Count up the lines of the data below that contain the string "lysine", then give only the total.
# # # # #
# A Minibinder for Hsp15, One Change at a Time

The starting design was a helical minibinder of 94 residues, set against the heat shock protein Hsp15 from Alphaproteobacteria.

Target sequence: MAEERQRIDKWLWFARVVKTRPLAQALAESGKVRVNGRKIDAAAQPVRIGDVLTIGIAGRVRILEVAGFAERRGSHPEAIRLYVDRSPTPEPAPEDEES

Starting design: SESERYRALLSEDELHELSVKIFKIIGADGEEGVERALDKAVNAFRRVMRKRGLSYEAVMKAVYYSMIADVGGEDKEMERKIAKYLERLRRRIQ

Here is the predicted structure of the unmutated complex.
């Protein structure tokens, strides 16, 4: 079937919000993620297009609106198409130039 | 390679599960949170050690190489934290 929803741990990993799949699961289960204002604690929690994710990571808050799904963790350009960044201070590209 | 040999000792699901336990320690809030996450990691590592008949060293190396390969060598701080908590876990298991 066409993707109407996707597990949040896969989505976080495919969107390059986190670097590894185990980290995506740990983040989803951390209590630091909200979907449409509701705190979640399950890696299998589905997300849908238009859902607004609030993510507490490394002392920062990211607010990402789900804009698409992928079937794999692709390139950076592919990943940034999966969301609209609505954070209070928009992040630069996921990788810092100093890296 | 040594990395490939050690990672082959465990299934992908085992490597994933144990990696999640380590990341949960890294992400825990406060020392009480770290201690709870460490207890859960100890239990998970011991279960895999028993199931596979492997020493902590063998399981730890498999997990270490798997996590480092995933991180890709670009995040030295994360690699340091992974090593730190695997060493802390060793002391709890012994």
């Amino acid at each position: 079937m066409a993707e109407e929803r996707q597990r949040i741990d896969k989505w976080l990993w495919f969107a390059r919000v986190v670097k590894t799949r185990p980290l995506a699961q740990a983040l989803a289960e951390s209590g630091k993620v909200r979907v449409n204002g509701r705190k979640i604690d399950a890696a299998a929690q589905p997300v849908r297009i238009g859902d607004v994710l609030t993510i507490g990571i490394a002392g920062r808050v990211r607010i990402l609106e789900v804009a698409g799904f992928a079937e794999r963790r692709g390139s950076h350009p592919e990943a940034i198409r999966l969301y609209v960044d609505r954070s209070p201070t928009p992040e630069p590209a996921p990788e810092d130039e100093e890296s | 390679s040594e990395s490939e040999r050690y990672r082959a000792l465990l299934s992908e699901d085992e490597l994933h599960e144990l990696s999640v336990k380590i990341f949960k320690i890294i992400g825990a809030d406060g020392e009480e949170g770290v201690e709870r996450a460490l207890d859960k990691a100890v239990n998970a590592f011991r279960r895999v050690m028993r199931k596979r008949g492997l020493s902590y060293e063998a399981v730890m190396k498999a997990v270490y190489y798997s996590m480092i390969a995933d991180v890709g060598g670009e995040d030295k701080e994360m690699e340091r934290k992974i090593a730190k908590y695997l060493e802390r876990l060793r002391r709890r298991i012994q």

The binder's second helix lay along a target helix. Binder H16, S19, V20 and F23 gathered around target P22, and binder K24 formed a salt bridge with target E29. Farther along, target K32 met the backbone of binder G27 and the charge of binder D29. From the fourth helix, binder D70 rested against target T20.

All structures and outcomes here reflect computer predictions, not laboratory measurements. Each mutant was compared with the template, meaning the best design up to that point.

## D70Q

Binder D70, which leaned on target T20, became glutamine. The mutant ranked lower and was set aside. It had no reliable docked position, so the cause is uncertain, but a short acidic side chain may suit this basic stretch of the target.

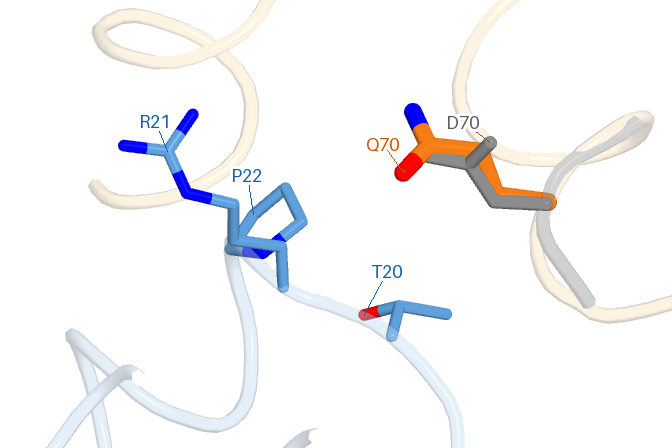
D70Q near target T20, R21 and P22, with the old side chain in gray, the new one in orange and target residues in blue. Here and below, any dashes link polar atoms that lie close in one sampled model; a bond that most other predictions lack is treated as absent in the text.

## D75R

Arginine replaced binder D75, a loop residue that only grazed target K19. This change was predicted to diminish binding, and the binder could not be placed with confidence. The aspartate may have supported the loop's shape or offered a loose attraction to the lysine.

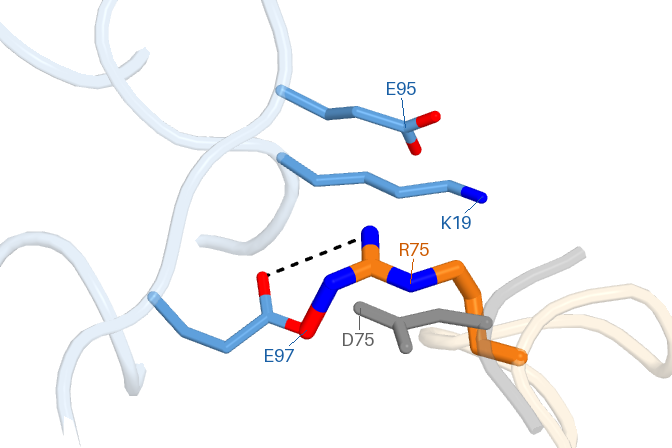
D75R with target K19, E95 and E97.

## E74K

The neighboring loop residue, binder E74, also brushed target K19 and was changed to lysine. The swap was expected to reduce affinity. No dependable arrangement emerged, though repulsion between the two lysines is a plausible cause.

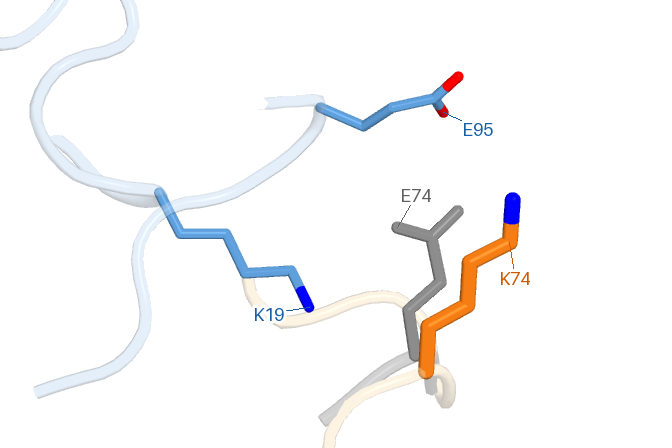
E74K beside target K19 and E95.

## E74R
# # # # #
# RESULT OF THE EXERCISE
2